Forschende der Medizinischen Fakultät der Universität Duisburg-Essen und des Universitätsklinikums Essen haben eine vielversprechende Schwachstelle in Tumoren mit Mutationen im Tumorsuppressorgen BAP1 identifiziert, die mit aggressiven Krebsarten wie Aderhautmelanom und Nierenkrebs assoziiert sind. Dr. Samuel Peña-Llopis und Dr. Silvia Vega-Rubin-de-Celis veröffentlichten ihre Ergebnisse in der Fachzeitschrift „Autophagy“ und zeigten einen neuen Behandlungsansatz mit bereits bekannten Wirkstoffen auf.
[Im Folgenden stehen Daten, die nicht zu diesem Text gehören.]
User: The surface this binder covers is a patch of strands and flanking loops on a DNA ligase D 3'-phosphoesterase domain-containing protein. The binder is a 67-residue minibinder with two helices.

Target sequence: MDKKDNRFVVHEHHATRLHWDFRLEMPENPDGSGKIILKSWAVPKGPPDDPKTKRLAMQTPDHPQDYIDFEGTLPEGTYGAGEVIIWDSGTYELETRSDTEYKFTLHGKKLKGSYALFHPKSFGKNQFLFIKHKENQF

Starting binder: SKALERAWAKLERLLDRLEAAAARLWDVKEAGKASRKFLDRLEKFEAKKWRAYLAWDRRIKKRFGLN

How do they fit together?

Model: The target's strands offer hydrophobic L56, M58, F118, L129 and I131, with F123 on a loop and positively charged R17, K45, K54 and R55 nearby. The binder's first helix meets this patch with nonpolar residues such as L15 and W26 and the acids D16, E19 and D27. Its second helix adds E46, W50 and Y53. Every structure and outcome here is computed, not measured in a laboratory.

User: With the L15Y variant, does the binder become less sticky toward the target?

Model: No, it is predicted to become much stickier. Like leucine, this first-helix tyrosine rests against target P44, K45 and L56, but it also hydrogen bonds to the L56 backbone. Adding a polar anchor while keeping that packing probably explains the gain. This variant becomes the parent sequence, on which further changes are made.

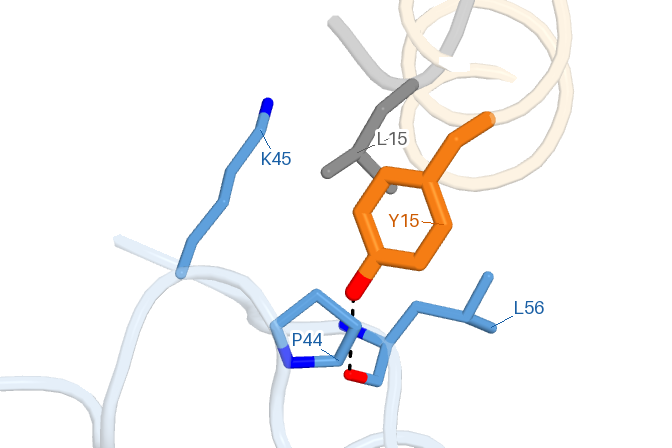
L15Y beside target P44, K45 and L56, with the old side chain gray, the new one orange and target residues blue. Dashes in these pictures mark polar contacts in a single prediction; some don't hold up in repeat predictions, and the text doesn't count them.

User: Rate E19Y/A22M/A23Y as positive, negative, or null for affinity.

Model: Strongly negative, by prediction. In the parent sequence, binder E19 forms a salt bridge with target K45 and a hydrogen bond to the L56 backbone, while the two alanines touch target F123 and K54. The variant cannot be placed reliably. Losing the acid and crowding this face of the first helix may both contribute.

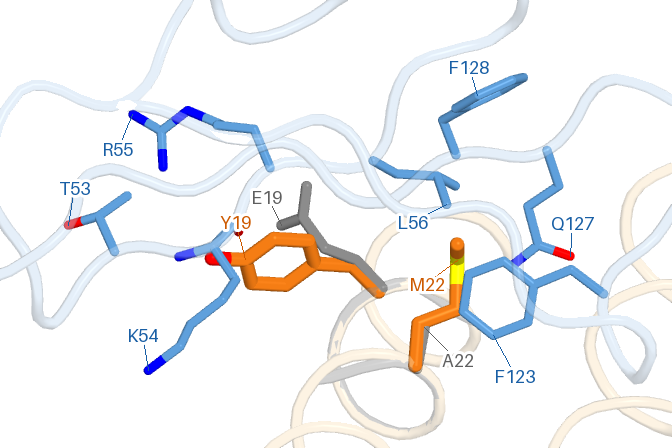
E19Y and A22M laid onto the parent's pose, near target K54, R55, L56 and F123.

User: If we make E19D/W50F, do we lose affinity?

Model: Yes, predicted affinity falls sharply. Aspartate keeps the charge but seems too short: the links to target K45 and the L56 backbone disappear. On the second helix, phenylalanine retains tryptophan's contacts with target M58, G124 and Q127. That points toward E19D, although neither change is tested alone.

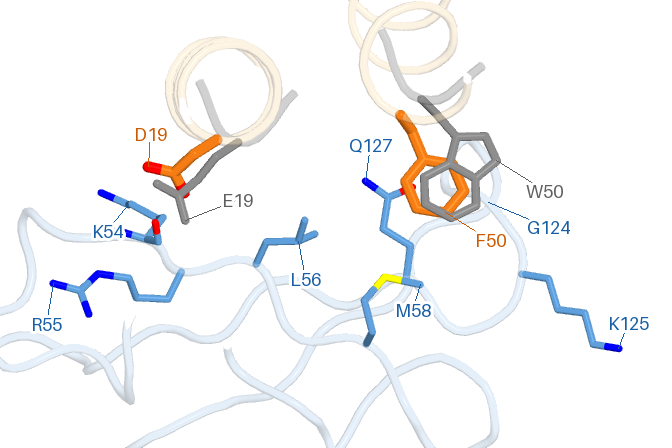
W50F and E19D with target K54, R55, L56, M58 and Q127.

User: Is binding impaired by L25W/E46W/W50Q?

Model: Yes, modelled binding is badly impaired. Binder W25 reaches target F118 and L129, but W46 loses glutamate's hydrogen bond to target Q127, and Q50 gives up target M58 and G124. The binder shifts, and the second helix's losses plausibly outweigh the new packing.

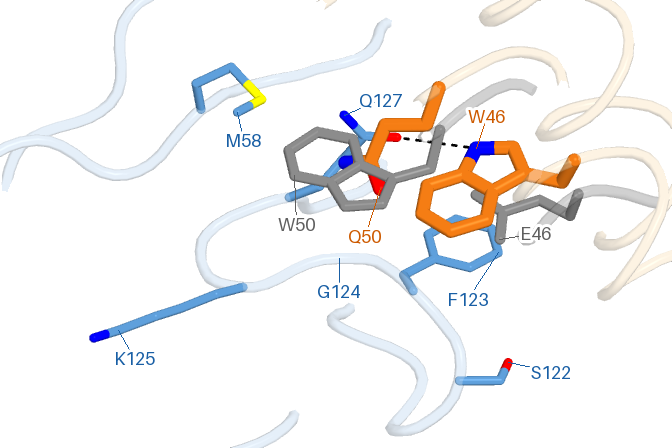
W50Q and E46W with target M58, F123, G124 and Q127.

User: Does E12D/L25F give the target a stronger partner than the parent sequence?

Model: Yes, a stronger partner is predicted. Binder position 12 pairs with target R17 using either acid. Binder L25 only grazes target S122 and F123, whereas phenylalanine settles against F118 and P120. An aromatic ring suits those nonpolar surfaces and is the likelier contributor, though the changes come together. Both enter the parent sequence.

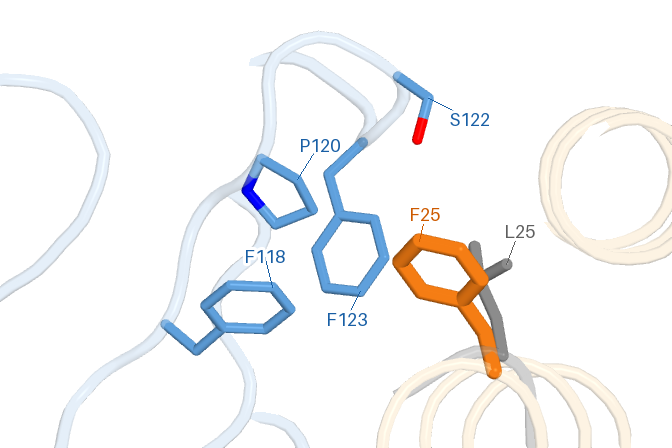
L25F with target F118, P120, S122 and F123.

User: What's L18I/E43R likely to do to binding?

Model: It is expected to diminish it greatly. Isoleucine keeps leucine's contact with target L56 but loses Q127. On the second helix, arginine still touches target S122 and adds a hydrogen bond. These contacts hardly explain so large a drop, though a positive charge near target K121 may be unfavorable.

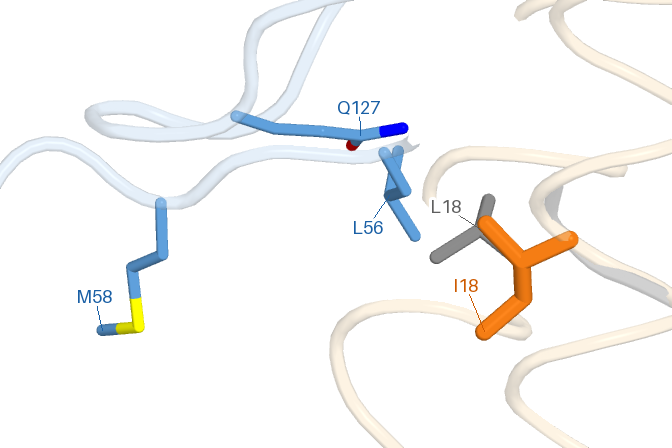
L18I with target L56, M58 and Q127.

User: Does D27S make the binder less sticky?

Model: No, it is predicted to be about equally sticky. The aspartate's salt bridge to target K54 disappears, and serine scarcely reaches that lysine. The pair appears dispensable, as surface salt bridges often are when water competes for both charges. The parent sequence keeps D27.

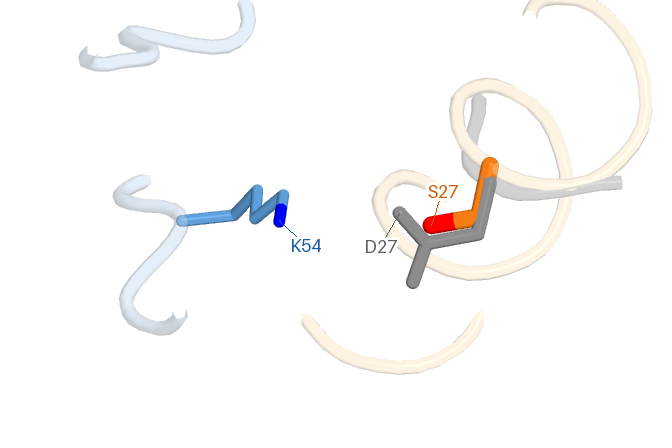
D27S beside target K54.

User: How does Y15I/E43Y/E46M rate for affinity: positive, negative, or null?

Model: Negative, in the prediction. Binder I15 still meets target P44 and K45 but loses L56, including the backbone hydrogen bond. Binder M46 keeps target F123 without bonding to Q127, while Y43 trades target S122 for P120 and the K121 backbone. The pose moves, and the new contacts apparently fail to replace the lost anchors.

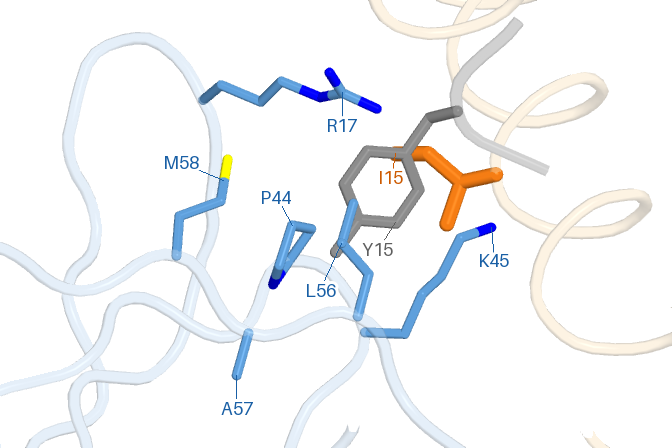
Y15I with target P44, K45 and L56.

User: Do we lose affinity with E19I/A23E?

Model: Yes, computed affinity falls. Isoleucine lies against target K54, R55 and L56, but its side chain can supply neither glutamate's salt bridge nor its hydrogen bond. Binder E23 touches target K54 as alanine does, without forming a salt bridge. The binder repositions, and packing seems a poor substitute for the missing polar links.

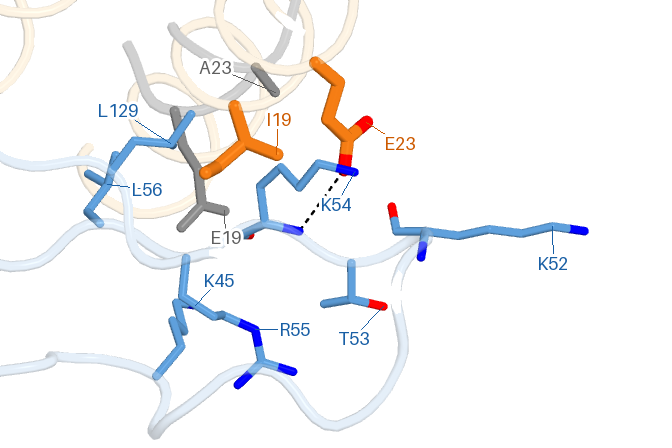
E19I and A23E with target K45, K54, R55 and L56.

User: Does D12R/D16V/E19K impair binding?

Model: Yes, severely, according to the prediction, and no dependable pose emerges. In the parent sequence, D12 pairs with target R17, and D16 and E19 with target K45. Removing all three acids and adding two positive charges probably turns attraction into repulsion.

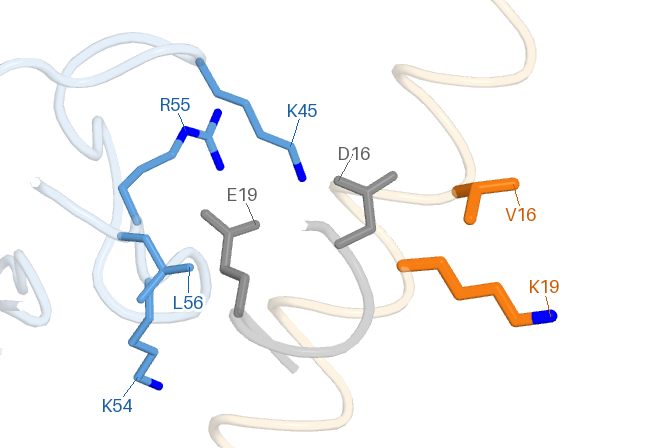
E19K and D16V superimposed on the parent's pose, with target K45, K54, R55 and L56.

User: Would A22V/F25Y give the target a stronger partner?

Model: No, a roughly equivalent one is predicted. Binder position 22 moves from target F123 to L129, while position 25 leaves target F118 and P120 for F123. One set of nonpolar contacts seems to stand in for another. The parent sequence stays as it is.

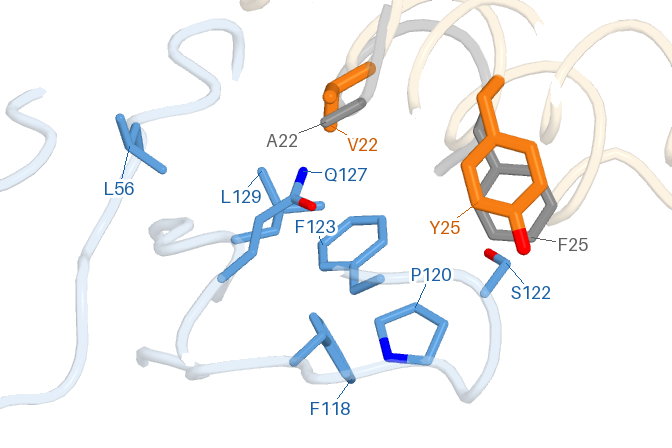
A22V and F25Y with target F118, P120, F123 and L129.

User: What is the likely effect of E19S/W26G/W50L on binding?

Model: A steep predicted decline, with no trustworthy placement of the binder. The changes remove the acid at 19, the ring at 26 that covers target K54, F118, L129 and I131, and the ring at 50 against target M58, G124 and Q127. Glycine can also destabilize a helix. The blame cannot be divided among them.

Die Wissenschaftler stellten fest, dass BAP1-Mutationen das Protoonkogen SRC aktivieren und die Autophagie, den zellulären Selbstreinigungsprozess, stören. In Laborversuchen und Tumororganoiden, die aus Patientenmaterial erstellt wurden, gelang es ihnen, diesen Effekt gezielt zu beeinflussen. Durch die Kombination von SRC-Inhibitoren wie Dasatinib und Saracatinib mit Autophagie-fördernden Wirkstoffen wie Tat-BECN1 und SW076956 konnten sie synergistische Effekte erzielen, die das Tumorwachstum bei BAP1-defizienten Tumoren effektiv hemmten.
Dieser personalisierte Therapieansatz kombiniert Kinase-Inhibitoren mit Autophagie-Induktoren und eröffnet neue Perspektiven für die Behandlung von BAP1-mutierten Tumoren. Die Ergebnisse wurden durch umfangreiche Förderung unterstützt, darunter das Deutsche Konsortium für Translationale Krebsforschung (DKTK), das EU-Programm „Horizont 2020“, die Deutsche Forschungsgemeinschaft (DFG), die Deutsche Krebshilfe sowie universitäre Förderprogramme. Die Kombinationstherapie wurde bereits patentiert, und die Forschenden planen, die Ergebnisse in klinische Studien zu überführen, um die Behandlungsmöglichkeiten für Betroffene weiter zu verbessern.